▸ **Records for this exercise**:
□ □ □
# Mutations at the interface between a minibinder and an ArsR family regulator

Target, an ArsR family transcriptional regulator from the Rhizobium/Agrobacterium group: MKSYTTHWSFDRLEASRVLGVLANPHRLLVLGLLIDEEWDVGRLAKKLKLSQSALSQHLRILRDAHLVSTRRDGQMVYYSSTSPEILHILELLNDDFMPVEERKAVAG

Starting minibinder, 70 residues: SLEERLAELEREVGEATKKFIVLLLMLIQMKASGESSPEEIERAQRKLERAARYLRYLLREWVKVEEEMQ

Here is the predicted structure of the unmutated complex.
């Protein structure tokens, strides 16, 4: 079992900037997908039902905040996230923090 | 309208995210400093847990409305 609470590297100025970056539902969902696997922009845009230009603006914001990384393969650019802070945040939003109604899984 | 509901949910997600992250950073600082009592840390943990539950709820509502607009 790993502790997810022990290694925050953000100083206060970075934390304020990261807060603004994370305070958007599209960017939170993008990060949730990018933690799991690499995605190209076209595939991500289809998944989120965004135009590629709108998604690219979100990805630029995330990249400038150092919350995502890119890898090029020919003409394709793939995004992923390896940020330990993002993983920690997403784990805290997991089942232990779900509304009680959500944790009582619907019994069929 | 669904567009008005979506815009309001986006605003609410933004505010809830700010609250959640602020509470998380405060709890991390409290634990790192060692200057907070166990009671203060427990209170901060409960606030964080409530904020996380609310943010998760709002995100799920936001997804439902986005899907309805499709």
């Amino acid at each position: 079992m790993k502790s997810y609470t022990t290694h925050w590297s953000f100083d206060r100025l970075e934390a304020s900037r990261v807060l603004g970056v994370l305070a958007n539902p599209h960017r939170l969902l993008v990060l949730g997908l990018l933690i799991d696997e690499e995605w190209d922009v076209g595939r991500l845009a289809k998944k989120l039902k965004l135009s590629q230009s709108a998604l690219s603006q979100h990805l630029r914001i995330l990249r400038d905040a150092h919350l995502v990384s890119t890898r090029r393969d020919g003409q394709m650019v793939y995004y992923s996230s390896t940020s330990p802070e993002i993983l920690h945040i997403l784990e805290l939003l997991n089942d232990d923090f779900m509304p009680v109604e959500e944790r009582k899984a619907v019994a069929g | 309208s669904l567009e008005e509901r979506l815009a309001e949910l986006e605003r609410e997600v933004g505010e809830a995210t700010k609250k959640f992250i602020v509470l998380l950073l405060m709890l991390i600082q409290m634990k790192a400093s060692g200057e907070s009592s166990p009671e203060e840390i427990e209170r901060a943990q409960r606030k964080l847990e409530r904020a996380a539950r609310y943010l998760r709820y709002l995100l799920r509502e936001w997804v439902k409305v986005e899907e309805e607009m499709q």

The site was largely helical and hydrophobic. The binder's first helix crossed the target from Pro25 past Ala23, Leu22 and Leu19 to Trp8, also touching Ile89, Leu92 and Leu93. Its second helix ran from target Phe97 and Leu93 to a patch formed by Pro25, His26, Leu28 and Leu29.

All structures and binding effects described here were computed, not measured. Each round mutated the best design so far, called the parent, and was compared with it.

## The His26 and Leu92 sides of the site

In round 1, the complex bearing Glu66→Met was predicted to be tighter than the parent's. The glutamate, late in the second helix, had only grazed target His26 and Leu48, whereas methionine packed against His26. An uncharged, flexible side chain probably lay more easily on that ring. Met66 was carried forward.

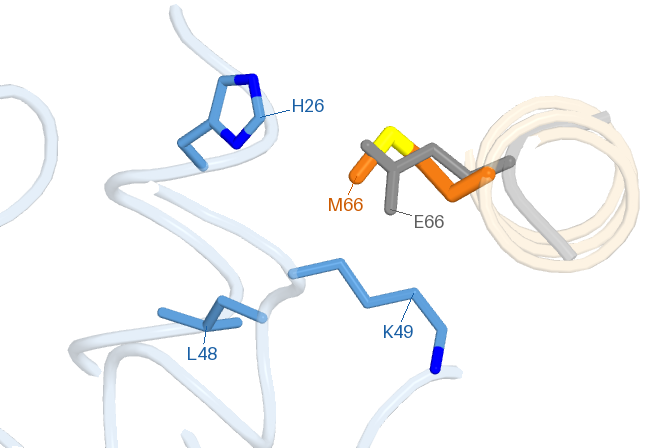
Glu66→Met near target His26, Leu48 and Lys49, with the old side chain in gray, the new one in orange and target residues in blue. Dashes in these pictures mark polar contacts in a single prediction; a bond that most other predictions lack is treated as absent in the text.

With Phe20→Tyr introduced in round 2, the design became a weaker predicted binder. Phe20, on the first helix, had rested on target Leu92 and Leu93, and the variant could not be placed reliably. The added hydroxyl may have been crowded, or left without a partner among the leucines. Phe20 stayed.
□ □ □
▸ **Work required**: Type out each line of the records above exactly, skipping any pictures.

▸ **The completed task**:
# Mutations at the interface between a minibinder and an ArsR family regulator

Target, an ArsR family transcriptional regulator from the Rhizobium/Agrobacterium group: MKSYTTHWSFDRLEASRVLGVLANPHRLLVLGLLIDEEWDVGRLAKKLKLSQSALSQHLRILRDAHLVSTRRDGQMVYYSSTSPEILHILELLNDDFMPVEERKAVAG

Starting minibinder, 70 residues: SLEERLAELEREVGEATKKFIVLLLMLIQMKASGESSPEEIERAQRKLERAARYLRYLLREWVKVEEEMQ

Here is the predicted structure of the unmutated complex.
């Protein structure tokens, strides 16, 4: 079992900037997908039902905040996230923090 | 309208995210400093847990409305 609470590297100025970056539902969902696997922009845009230009603006914001990384393969650019802070945040939003109604899984 | 509901949910997600992250950073600082009592840390943990539950709820509502607009 790993502790997810022990290694925050953000100083206060970075934390304020990261807060603004994370305070958007599209960017939170993008990060949730990018933690799991690499995605190209076209595939991500289809998944989120965004135009590629709108998604690219979100990805630029995330990249400038150092919350995502890119890898090029020919003409394709793939995004992923390896940020330990993002993983920690997403784990805290997991089942232990779900509304009680959500944790009582619907019994069929 | 669904567009008005979506815009309001986006605003609410933004505010809830700010609250959640602020509470998380405060709890991390409290634990790192060692200057907070166990009671203060427990209170901060409960606030964080409530904020996380609310943010998760709002995100799920936001997804439902986005899907309805499709």
């Amino acid at each position: 079992m790993k502790s997810y609470t022990t290694h925050w590297s953000f100083d206060r100025l970075e934390a304020s900037r990261v807060l603004g970056v994370l305070a958007n539902p599209h960017r939170l969902l993008v990060l949730g997908l990018l933690i799991d696997e690499e995605w190209d922009v076209g595939r991500l845009a289809k998944k989120l039902k965004l135009s590629q230009s709108a998604l690219s603006q979100h990805l630029r914001i995330l990249r400038d905040a150092h919350l995502v990384s890119t890898r090029r393969d020919g003409q394709m650019v793939y995004y992923s996230s390896t940020s330990p802070e993002i993983l920690h945040i997403l784990e805290l939003l997991n089942d232990d923090f779900m509304p009680v109604e959500e944790r009582k899984a619907v019994a069929g | 309208s669904l567009e008005e509901r979506l815009a309001e949910l986006e605003r609410e997600v933004g505010e809830a995210t700010k609250k959640f992250i602020v509470l998380l950073l405060m709890l991390i600082q409290m634990k790192a400093s060692g200057e907070s009592s166990p009671e203060e840390i427990e209170r901060a943990q409960r606030k964080l847990e409530r904020a996380a539950r609310y943010l998760r709820y709002l995100l799920r509502e936001w997804v439902k409305v986005e899907e309805e607009m499709q």

The site was largely helical and hydrophobic. The binder's first helix crossed the target from Pro25 past Ala23, Leu22 and Leu19 to Trp8, also touching Ile89, Leu92 and Leu93. Its second helix ran from target Phe97 and Leu93 to a patch formed by Pro25, His26, Leu28 and Leu29.

All structures and binding effects described here were computed, not measured. Each round mutated the best design so far, called the parent, and was compared with it.

## The His26 and Leu92 sides of the site

In round 1, the complex bearing Glu66→Met was predicted to be tighter than the parent's. The glutamate, late in the second helix, had only grazed target His26 and Leu48, whereas methionine packed against His26. An uncharged, flexible side chain probably lay more easily on that ring. Met66 was carried forward.

Glu66→Met near target His26, Leu48 and Lys49, with the old side chain in gray, the new one in orange and target residues in blue. Dashes in these pictures mark polar contacts in a single prediction; a bond that most other predictions lack is treated as absent in the text.

With Phe20→Tyr introduced in round 2, the design became a weaker predicted binder. Phe20, on the first helix, had rested on target Leu92 and Leu93, and the variant could not be placed reliably. The added hydroxyl may have been crowded, or left without a partner among the leucines. Phe20 stayed.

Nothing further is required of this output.